- A weakening jobs market could trigger a 10% stock correction, says Morgan Stanley CIO Mike Wilson.
- He told Bloomberg that if non-farm payrolls fall under 100,000, it could break the soft-landing narrative.
- Other risks include inflation or a Treasury yield jump, set off by US fiscal fears, Wilson said.
The job market could make or break stocks, with any sudden weakness possibly triggering a meaningful correction, Morgan Stanley CIO Mike Wilson told Bloomberg TV.
If new labor-force additions start to decline, that will remove the prospect of a soft landing, and likely prompt the Federal Reserve to cut interest rates, Mike Wilson said.
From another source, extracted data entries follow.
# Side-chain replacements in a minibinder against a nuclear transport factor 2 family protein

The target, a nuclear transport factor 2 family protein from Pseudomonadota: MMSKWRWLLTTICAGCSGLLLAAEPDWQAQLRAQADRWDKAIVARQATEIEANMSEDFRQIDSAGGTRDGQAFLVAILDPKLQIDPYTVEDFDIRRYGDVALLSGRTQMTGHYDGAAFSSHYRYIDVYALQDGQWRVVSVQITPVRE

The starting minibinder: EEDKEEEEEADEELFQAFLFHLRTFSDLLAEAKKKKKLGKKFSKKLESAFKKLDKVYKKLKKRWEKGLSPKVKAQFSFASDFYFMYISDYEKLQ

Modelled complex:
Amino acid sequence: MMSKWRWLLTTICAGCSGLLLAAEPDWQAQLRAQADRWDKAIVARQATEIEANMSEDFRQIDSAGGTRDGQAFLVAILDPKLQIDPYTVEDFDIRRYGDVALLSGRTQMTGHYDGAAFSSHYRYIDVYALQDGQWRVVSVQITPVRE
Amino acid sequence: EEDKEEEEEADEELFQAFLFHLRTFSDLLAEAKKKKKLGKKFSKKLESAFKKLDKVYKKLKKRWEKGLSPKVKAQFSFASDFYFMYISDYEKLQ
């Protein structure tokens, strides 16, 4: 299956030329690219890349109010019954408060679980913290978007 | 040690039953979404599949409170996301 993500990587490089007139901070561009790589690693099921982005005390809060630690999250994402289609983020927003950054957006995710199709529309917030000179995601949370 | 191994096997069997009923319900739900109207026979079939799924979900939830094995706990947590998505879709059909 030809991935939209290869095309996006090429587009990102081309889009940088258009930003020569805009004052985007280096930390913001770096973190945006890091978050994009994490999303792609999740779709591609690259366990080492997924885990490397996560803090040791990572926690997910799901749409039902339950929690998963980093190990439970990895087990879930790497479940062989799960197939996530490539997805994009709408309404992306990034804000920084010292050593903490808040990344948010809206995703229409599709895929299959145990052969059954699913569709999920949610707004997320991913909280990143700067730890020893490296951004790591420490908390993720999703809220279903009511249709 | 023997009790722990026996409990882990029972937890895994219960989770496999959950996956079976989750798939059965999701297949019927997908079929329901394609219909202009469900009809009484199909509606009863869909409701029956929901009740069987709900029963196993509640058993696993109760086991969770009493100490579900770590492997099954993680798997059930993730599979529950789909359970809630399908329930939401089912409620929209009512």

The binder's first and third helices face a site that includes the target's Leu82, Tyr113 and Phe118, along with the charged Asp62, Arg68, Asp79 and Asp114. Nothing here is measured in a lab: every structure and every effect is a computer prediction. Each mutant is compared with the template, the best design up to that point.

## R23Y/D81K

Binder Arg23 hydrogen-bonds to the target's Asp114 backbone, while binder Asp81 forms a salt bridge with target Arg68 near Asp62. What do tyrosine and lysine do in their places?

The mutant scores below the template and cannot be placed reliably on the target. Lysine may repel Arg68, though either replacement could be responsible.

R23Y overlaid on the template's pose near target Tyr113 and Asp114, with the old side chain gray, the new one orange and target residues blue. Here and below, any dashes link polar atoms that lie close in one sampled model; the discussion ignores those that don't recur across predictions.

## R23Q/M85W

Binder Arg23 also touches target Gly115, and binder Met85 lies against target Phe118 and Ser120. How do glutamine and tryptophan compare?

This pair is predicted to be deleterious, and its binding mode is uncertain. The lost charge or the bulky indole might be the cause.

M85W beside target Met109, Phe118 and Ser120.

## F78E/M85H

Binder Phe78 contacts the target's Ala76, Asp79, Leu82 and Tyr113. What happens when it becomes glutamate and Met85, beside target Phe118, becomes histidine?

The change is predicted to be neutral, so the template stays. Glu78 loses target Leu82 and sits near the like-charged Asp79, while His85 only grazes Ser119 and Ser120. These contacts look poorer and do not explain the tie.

With stock upside currently driven by hopes for a goldilocks economy, that would be enough to bring on a 10% stock decline.
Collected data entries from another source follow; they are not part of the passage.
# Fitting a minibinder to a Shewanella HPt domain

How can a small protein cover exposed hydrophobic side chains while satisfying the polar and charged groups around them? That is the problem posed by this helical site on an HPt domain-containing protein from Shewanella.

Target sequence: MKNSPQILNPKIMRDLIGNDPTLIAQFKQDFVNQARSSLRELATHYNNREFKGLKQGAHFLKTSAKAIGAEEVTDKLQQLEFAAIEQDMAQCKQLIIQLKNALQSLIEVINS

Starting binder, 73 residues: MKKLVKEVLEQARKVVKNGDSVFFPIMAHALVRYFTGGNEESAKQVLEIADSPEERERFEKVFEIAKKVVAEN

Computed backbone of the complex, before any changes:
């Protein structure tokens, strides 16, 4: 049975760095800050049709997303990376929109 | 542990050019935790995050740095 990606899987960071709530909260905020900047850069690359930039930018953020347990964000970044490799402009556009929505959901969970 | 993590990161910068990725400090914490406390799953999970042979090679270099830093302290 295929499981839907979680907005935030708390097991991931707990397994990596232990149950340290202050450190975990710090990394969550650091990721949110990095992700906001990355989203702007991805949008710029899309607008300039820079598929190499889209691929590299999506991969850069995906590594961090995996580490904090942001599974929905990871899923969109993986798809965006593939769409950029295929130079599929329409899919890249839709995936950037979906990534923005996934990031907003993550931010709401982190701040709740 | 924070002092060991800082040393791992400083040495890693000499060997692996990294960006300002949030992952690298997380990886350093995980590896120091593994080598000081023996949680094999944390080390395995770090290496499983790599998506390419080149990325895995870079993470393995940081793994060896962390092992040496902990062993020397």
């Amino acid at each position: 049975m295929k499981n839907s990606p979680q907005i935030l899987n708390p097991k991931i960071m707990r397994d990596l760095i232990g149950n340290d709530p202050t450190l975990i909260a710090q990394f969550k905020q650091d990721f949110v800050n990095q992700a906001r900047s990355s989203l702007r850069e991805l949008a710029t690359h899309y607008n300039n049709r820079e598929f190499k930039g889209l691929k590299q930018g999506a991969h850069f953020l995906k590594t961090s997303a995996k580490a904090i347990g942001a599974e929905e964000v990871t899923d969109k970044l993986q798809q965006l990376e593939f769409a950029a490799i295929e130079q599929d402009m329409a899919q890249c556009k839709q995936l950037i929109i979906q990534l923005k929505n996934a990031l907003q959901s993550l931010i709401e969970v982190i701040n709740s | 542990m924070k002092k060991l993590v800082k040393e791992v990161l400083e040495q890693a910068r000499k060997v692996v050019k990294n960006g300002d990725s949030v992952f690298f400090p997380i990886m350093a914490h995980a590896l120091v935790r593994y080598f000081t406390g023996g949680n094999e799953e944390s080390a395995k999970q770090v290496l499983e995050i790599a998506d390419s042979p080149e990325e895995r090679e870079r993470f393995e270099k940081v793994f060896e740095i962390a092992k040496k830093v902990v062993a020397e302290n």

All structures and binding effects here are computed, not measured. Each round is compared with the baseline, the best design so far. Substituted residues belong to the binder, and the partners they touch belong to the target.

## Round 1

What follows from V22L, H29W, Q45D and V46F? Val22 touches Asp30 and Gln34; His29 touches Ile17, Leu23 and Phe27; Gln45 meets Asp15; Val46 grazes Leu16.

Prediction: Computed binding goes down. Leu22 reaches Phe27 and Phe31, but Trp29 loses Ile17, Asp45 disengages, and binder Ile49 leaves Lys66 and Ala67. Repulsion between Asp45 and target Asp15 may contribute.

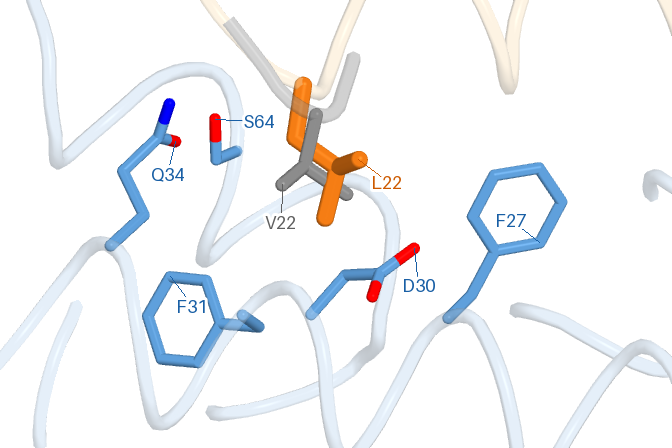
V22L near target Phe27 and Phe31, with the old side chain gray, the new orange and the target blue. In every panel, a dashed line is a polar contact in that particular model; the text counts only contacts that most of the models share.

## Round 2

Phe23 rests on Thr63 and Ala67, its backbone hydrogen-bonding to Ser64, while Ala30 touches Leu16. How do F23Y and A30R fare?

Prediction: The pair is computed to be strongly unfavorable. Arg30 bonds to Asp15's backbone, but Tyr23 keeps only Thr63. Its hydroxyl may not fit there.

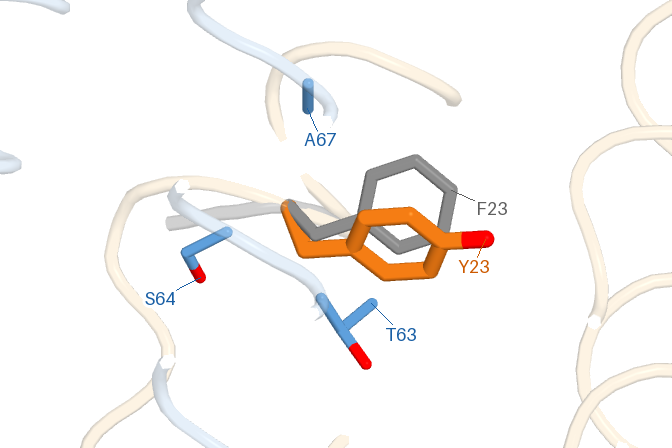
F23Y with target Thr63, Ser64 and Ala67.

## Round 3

“What’ll the key trigger be for us to say, okay, that growth is turning into a real growth scare or potentially recession fear?” Mike Wilson said. “It’s a labor market.”
The slowdown would be apparent if nonfarm payroll numbers fall under 100,000, or if unemployment rises past 4.3%, he said.
To be sure, at least one of these prints is still a far cry away from Wilson’s threshold: in May, new payroll additions surged past estimates to 272,000.
But more broadly, cracks are starting to appear, Unemployment finally breaching 4% that same month, while below-surface hiring trends have shown mixed signals.
That’s important to stock investors as the market has become more oriented on growth’s trajectory, rather than where inflation and interest rates are headed, Wilson said in a recent note.
For this reason, current market highs make sense, he told Bloomberg, as investors load in on quality on growth trades.
“The question is, are those multiples now in those particular stocks too high? I think if you get a perfect soft landing and it’s plain, it can be fine,” he said. “If you get any aberration from that, it’s going to be a problem.”
There are three main aberration risks, he said, noting that a growth slowdown has the highest probability of happening. Rebounding inflation or a Treasury yield spike are the two other threats. Yields would climb if investors grow nervous about federal debt.
A labor-growth risk is not something to happen today, but could become a danger in the third or fourth quarter, Wilson noted. Once it hits, it would have the power to pull down more than just the leading tech stocks, he said.